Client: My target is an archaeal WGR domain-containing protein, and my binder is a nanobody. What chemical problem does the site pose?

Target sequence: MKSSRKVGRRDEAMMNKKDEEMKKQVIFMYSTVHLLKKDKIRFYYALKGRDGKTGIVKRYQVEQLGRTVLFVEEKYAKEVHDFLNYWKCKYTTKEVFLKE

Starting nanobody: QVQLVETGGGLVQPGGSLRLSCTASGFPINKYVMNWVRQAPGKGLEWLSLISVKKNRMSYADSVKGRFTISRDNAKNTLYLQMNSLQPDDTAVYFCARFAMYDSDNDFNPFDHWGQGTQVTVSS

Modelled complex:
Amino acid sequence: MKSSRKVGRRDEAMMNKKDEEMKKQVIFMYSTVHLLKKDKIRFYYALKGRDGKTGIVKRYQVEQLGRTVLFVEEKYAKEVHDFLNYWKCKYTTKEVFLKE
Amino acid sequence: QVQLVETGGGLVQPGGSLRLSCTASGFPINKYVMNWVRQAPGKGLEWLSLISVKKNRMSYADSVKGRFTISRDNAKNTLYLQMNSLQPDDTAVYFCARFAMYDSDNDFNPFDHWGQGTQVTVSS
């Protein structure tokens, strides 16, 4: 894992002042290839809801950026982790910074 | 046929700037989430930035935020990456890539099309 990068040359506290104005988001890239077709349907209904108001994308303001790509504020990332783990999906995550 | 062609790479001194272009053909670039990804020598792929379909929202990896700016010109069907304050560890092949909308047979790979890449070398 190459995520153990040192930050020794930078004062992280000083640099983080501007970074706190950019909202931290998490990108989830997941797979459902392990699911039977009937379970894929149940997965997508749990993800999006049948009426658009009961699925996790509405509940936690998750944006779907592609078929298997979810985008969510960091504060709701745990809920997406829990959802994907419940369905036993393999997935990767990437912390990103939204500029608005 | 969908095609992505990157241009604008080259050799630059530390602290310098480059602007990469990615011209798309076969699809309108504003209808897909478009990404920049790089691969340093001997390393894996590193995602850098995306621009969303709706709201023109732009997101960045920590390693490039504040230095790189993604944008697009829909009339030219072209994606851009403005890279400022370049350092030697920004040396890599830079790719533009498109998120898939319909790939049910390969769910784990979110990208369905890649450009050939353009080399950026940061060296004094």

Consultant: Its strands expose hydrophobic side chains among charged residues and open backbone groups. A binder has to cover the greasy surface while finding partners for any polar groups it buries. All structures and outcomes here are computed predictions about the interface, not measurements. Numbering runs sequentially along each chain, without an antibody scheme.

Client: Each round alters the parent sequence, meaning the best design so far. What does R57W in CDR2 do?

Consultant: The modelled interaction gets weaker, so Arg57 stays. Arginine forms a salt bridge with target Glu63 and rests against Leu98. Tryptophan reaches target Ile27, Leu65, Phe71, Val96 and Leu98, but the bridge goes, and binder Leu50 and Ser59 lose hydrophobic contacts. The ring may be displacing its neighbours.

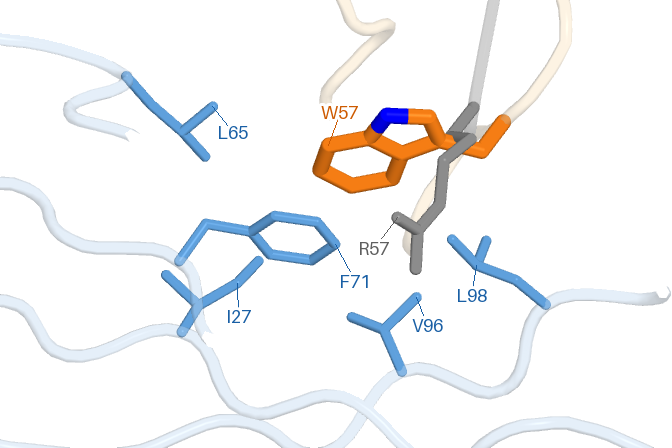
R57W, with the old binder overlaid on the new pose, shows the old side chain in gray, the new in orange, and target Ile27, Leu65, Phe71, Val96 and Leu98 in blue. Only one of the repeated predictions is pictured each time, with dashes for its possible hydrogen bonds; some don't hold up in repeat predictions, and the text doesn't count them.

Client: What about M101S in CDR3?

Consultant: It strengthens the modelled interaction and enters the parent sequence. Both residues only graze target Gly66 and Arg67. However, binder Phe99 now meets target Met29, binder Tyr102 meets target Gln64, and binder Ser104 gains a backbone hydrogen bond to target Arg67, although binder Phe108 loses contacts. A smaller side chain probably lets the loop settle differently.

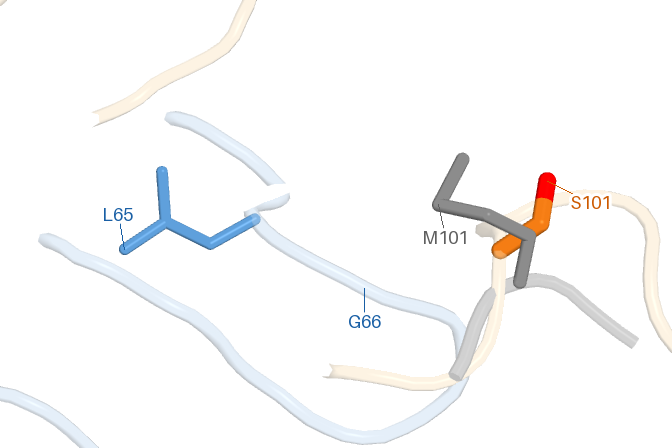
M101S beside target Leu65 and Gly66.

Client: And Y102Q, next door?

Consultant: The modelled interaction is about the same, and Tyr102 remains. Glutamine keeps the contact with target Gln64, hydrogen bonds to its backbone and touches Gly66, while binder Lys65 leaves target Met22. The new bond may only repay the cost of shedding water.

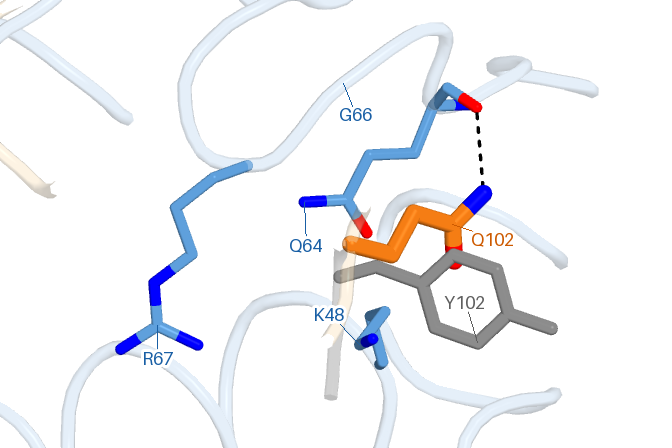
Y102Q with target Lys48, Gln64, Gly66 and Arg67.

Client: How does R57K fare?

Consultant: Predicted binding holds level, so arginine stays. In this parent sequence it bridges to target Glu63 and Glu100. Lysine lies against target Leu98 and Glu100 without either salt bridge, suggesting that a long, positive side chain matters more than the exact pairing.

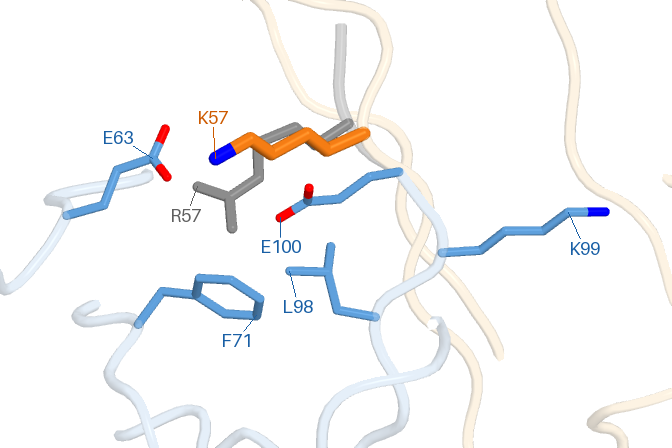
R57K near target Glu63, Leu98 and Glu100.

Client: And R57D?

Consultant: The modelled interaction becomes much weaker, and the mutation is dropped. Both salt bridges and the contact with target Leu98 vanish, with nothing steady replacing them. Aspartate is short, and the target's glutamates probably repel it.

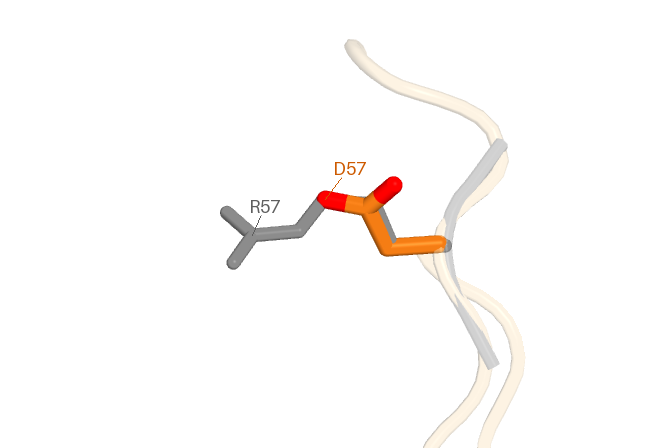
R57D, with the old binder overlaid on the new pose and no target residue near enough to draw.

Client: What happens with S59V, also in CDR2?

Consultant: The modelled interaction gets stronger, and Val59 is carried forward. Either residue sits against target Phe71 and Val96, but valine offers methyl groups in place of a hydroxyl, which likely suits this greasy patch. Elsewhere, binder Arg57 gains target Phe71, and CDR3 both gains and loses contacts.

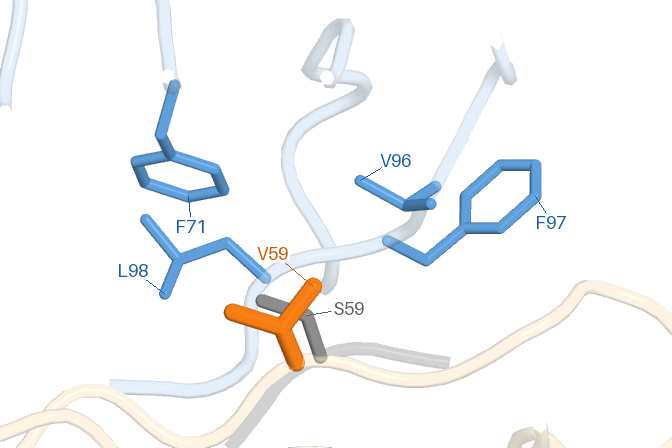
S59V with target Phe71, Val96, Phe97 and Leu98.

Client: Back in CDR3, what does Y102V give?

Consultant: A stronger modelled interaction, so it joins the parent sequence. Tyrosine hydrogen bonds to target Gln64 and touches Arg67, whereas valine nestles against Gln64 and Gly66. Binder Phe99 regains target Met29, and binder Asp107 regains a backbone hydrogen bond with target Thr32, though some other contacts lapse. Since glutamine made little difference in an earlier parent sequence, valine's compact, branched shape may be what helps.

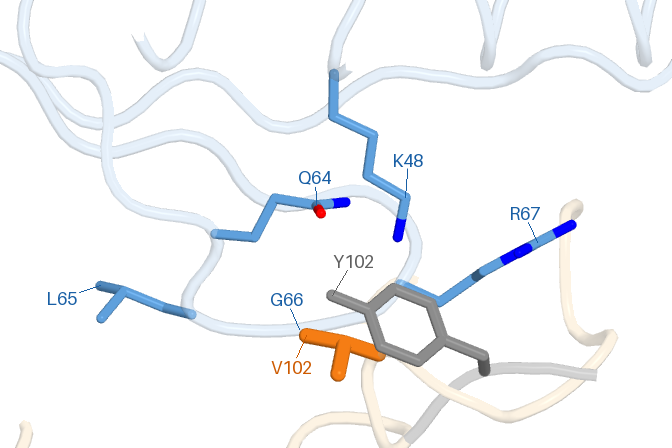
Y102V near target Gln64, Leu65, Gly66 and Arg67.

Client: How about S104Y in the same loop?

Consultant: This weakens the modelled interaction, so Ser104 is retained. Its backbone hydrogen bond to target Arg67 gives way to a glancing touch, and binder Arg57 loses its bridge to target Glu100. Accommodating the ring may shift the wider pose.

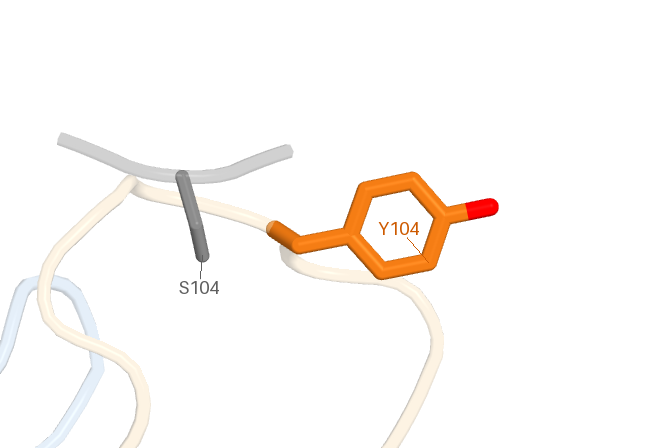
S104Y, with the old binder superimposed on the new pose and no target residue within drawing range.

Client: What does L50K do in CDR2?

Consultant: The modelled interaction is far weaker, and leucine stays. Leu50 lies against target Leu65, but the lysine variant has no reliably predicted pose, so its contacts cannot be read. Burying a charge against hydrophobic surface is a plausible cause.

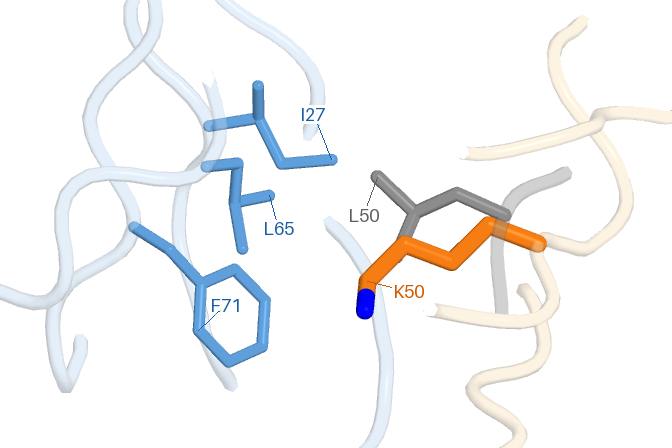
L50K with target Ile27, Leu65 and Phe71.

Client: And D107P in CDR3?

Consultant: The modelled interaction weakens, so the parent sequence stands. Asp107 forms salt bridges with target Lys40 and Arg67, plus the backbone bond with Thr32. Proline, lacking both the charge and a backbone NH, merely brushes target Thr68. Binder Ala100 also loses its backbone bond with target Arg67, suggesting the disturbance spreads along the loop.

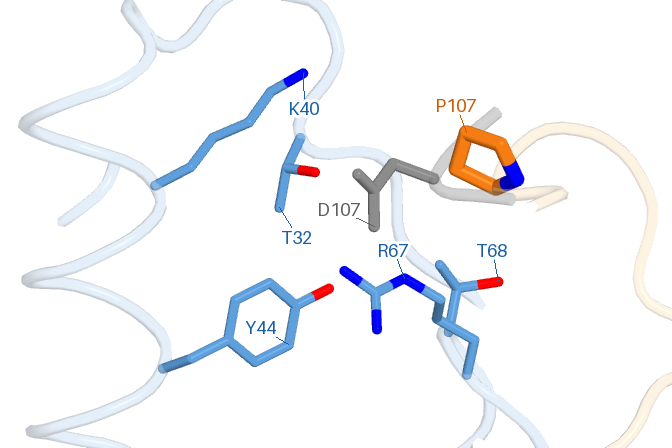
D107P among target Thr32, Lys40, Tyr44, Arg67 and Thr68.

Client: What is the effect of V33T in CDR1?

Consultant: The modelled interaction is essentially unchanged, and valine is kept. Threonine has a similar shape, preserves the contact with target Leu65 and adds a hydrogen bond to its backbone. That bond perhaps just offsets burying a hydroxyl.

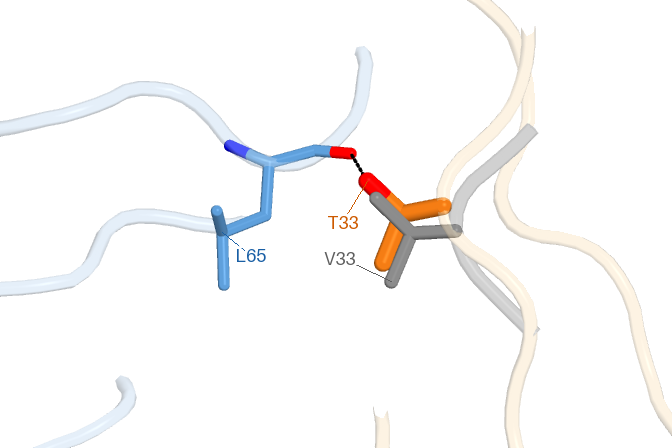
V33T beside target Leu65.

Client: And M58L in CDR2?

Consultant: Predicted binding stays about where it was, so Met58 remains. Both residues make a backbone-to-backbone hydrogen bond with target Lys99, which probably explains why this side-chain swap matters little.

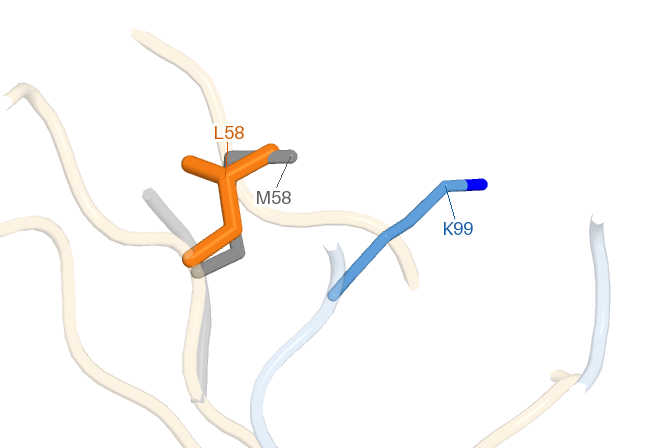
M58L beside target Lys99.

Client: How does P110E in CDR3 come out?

§ **Task description**
Set down all of the material word for word, but keep each picture out.

§ **Your solution**
Client: My target is an archaeal WGR domain-containing protein, and my binder is a nanobody. What chemical problem does the site pose?

Target sequence: MKSSRKVGRRDEAMMNKKDEEMKKQVIFMYSTVHLLKKDKIRFYYALKGRDGKTGIVKRYQVEQLGRTVLFVEEKYAKEVHDFLNYWKCKYTTKEVFLKE

Starting nanobody: QVQLVETGGGLVQPGGSLRLSCTASGFPINKYVMNWVRQAPGKGLEWLSLISVKKNRMSYADSVKGRFTISRDNAKNTLYLQMNSLQPDDTAVYFCARFAMYDSDNDFNPFDHWGQGTQVTVSS

Modelled complex:
Amino acid sequence: MKSSRKVGRRDEAMMNKKDEEMKKQVIFMYSTVHLLKKDKIRFYYALKGRDGKTGIVKRYQVEQLGRTVLFVEEKYAKEVHDFLNYWKCKYTTKEVFLKE
Amino acid sequence: QVQLVETGGGLVQPGGSLRLSCTASGFPINKYVMNWVRQAPGKGLEWLSLISVKKNRMSYADSVKGRFTISRDNAKNTLYLQMNSLQPDDTAVYFCARFAMYDSDNDFNPFDHWGQGTQVTVSS
């Protein structure tokens, strides 16, 4: 894992002042290839809801950026982790910074 | 046929700037989430930035935020990456890539099309 990068040359506290104005988001890239077709349907209904108001994308303001790509504020990332783990999906995550 | 062609790479001194272009053909670039990804020598792929379909929202990896700016010109069907304050560890092949909308047979790979890449070398 190459995520153990040192930050020794930078004062992280000083640099983080501007970074706190950019909202931290998490990108989830997941797979459902392990699911039977009937379970894929149940997965997508749990993800999006049948009426658009009961699925996790509405509940936690998750944006779907592609078929298997979810985008969510960091504060709701745990809920997406829990959802994907419940369905036993393999997935990767990437912390990103939204500029608005 | 969908095609992505990157241009604008080259050799630059530390602290310098480059602007990469990615011209798309076969699809309108504003209808897909478009990404920049790089691969340093001997390393894996590193995602850098995306621009969303709706709201023109732009997101960045920590390693490039504040230095790189993604944008697009829909009339030219072209994606851009403005890279400022370049350092030697920004040396890599830079790719533009498109998120898939319909790939049910390969769910784990979110990208369905890649450009050939353009080399950026940061060296004094």

Consultant: Its strands expose hydrophobic side chains among charged residues and open backbone groups. A binder has to cover the greasy surface while finding partners for any polar groups it buries. All structures and outcomes here are computed predictions about the interface, not measurements. Numbering runs sequentially along each chain, without an antibody scheme.

Client: Each round alters the parent sequence, meaning the best design so far. What does R57W in CDR2 do?

Consultant: The modelled interaction gets weaker, so Arg57 stays. Arginine forms a salt bridge with target Glu63 and rests against Leu98. Tryptophan reaches target Ile27, Leu65, Phe71, Val96 and Leu98, but the bridge goes, and binder Leu50 and Ser59 lose hydrophobic contacts. The ring may be displacing its neighbours.

R57W, with the old binder overlaid on the new pose, shows the old side chain in gray, the new in orange, and target Ile27, Leu65, Phe71, Val96 and Leu98 in blue. Only one of the repeated predictions is pictured each time, with dashes for its possible hydrogen bonds; some don't hold up in repeat predictions, and the text doesn't count them.

Client: What about M101S in CDR3?

Consultant: It strengthens the modelled interaction and enters the parent sequence. Both residues only graze target Gly66 and Arg67. However, binder Phe99 now meets target Met29, binder Tyr102 meets target Gln64, and binder Ser104 gains a backbone hydrogen bond to target Arg67, although binder Phe108 loses contacts. A smaller side chain probably lets the loop settle differently.

M101S beside target Leu65 and Gly66.

Client: And Y102Q, next door?

Consultant: The modelled interaction is about the same, and Tyr102 remains. Glutamine keeps the contact with target Gln64, hydrogen bonds to its backbone and touches Gly66, while binder Lys65 leaves target Met22. The new bond may only repay the cost of shedding water.

Y102Q with target Lys48, Gln64, Gly66 and Arg67.

Client: How does R57K fare?

Consultant: Predicted binding holds level, so arginine stays. In this parent sequence it bridges to target Glu63 and Glu100. Lysine lies against target Leu98 and Glu100 without either salt bridge, suggesting that a long, positive side chain matters more than the exact pairing.

R57K near target Glu63, Leu98 and Glu100.

Client: And R57D?

Consultant: The modelled interaction becomes much weaker, and the mutation is dropped. Both salt bridges and the contact with target Leu98 vanish, with nothing steady replacing them. Aspartate is short, and the target's glutamates probably repel it.

R57D, with the old binder overlaid on the new pose and no target residue near enough to draw.

Client: What happens with S59V, also in CDR2?

Consultant: The modelled interaction gets stronger, and Val59 is carried forward. Either residue sits against target Phe71 and Val96, but valine offers methyl groups in place of a hydroxyl, which likely suits this greasy patch. Elsewhere, binder Arg57 gains target Phe71, and CDR3 both gains and loses contacts.

S59V with target Phe71, Val96, Phe97 and Leu98.

Client: Back in CDR3, what does Y102V give?

Consultant: A stronger modelled interaction, so it joins the parent sequence. Tyrosine hydrogen bonds to target Gln64 and touches Arg67, whereas valine nestles against Gln64 and Gly66. Binder Phe99 regains target Met29, and binder Asp107 regains a backbone hydrogen bond with target Thr32, though some other contacts lapse. Since glutamine made little difference in an earlier parent sequence, valine's compact, branched shape may be what helps.

Y102V near target Gln64, Leu65, Gly66 and Arg67.

Client: How about S104Y in the same loop?

Consultant: This weakens the modelled interaction, so Ser104 is retained. Its backbone hydrogen bond to target Arg67 gives way to a glancing touch, and binder Arg57 loses its bridge to target Glu100. Accommodating the ring may shift the wider pose.

S104Y, with the old binder superimposed on the new pose and no target residue within drawing range.

Client: What does L50K do in CDR2?

Consultant: The modelled interaction is far weaker, and leucine stays. Leu50 lies against target Leu65, but the lysine variant has no reliably predicted pose, so its contacts cannot be read. Burying a charge against hydrophobic surface is a plausible cause.

L50K with target Ile27, Leu65 and Phe71.

Client: And D107P in CDR3?

Consultant: The modelled interaction weakens, so the parent sequence stands. Asp107 forms salt bridges with target Lys40 and Arg67, plus the backbone bond with Thr32. Proline, lacking both the charge and a backbone NH, merely brushes target Thr68. Binder Ala100 also loses its backbone bond with target Arg67, suggesting the disturbance spreads along the loop.

D107P among target Thr32, Lys40, Tyr44, Arg67 and Thr68.

Client: What is the effect of V33T in CDR1?

Consultant: The modelled interaction is essentially unchanged, and valine is kept. Threonine has a similar shape, preserves the contact with target Leu65 and adds a hydrogen bond to its backbone. That bond perhaps just offsets burying a hydroxyl.

V33T beside target Leu65.

Client: And M58L in CDR2?

Consultant: Predicted binding stays about where it was, so Met58 remains. Both residues make a backbone-to-backbone hydrogen bond with target Lys99, which probably explains why this side-chain swap matters little.

M58L beside target Lys99.

Client: How does P110E in CDR3 come out?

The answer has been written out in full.